Let $a_n,b_n$ denote number of sequence with $n$ terms formed by $1,2,3,4$ that contain even,odd number of digit $1$ respectively We have $a_{n+1}=b_n+3a_n$ and $b_{n+1}=a_n+3b_{n}$ So $a_{n+2}-3a_{n+1}=a_n+3(a_{n+1}-3a_n)$, so $a_{n+2}=6a_{n+1}-8a_n$, then the rest is easy.
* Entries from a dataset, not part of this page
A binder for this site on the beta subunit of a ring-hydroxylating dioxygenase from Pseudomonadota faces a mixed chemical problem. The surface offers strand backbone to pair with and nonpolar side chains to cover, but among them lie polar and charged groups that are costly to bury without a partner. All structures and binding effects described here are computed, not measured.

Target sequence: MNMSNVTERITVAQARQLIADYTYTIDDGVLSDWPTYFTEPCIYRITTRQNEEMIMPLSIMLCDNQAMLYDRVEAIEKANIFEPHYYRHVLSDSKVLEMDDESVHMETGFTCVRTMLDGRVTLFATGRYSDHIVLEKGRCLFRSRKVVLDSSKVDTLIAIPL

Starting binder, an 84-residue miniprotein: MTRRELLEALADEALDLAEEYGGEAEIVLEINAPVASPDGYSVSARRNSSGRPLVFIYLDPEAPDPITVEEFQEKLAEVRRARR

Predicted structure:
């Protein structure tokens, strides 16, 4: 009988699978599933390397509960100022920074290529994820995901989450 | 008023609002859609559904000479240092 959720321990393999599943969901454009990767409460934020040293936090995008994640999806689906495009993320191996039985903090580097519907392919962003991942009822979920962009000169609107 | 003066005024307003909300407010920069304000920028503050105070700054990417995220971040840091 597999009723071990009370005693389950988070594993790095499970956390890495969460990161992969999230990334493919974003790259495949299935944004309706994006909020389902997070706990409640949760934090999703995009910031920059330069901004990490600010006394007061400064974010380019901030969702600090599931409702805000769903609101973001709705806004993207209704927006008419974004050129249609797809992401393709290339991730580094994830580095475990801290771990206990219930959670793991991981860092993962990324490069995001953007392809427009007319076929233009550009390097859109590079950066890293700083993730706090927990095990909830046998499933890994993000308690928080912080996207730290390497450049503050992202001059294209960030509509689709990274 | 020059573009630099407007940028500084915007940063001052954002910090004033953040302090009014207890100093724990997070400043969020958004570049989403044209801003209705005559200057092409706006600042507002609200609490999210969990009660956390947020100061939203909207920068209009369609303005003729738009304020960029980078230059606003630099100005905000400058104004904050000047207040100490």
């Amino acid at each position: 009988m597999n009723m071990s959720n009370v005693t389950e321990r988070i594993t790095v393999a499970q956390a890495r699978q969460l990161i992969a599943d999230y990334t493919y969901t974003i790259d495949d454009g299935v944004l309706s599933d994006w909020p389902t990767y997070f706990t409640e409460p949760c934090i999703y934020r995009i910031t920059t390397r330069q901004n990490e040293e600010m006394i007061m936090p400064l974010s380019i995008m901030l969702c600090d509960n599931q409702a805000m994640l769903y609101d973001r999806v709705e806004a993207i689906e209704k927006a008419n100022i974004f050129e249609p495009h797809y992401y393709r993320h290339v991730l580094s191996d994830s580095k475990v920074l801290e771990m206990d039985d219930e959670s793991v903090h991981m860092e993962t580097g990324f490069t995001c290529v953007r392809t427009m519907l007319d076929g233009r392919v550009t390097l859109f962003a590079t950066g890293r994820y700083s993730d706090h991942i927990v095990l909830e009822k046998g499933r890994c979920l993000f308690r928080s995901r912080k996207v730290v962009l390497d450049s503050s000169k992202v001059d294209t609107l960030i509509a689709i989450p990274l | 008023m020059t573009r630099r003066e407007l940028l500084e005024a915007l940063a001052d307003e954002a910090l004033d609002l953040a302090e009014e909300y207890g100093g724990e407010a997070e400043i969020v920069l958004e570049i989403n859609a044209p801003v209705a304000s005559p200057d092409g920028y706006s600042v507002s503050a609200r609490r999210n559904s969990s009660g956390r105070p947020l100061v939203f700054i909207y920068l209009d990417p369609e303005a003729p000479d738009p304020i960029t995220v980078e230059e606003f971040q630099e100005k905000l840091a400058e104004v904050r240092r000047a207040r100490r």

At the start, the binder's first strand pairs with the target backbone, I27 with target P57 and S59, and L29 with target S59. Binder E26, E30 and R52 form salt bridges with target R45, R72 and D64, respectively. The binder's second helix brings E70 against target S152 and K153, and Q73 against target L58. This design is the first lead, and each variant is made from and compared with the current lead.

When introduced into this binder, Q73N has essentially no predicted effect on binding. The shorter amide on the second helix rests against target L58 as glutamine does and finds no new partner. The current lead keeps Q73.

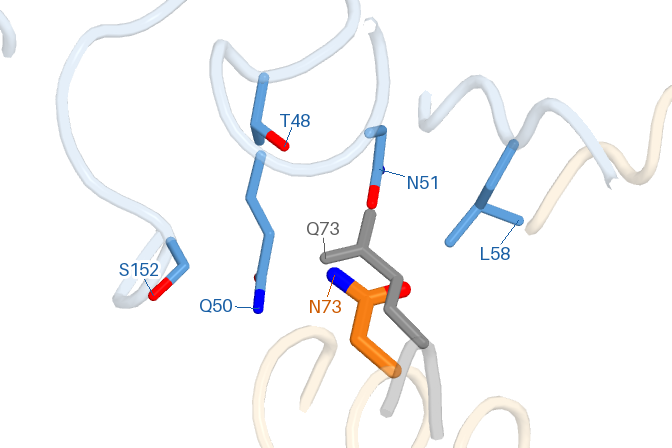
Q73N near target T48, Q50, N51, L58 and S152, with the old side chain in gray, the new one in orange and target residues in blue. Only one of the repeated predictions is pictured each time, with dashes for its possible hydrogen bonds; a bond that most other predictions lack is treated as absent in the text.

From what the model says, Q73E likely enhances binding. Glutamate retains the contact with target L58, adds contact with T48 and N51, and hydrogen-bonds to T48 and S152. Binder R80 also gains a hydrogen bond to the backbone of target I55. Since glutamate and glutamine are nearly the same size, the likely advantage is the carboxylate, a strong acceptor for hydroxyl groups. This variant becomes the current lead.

Mhm, this one took me a lot longer than #1-#3. We'll just do the problem for a general $n$. We claim the solution to be $\tbinom{2^n+1}{2}$. Let $a_n$ denote the number of possible sequences with $n$ terms. We'll induct. BASE CASE: Obviously for $n=1$ we have $a_1=3=\tbinom{2+1}{2}$. INDUCTION STEP: Assume $a_n = \tbinom{2^n+1}{2}$. We'll show $a_{n+1}=\tbinom{2^{n+1}+1}{2}$. Consider a sequence with $n+1$ terms \[ x_1,x_2,x_3,x_4,\dots,x_n,x_{n+1} \]There are $a_n$ possibilities such that there is an even number of $1$'s among the numbers $x_1,x_2,\dots,x_n$. Then, there are $3$ possibilities to choose $x_{n+1}$ to preserve that parity. Evidently, there are $4^n-a_n$ possibilities such that there is an odd number of $1$'s among the numbers $x_1,x_2,\dots,x_n$. Then we'll choose $x_{n+1}=1$. Thus \[ a_{n+1}=3a_n+ \left(4^n-a_n \right) = 2a_n+4^n. \]Now, it is easy to finish the induction. Observe \[ a_{n+1}=2 \cdot \binom{2^n+1}{2}+4^n = \left(2^n+1 \right) \cdot 2^n + 4^n = 2^{2n+1}+2^n = \binom{2^{n+1}+1}{2}. \]That finishes the induction step which which we are done. So our answer is $a_{2016}=\tbinom{2^{2016}+1}{2}$.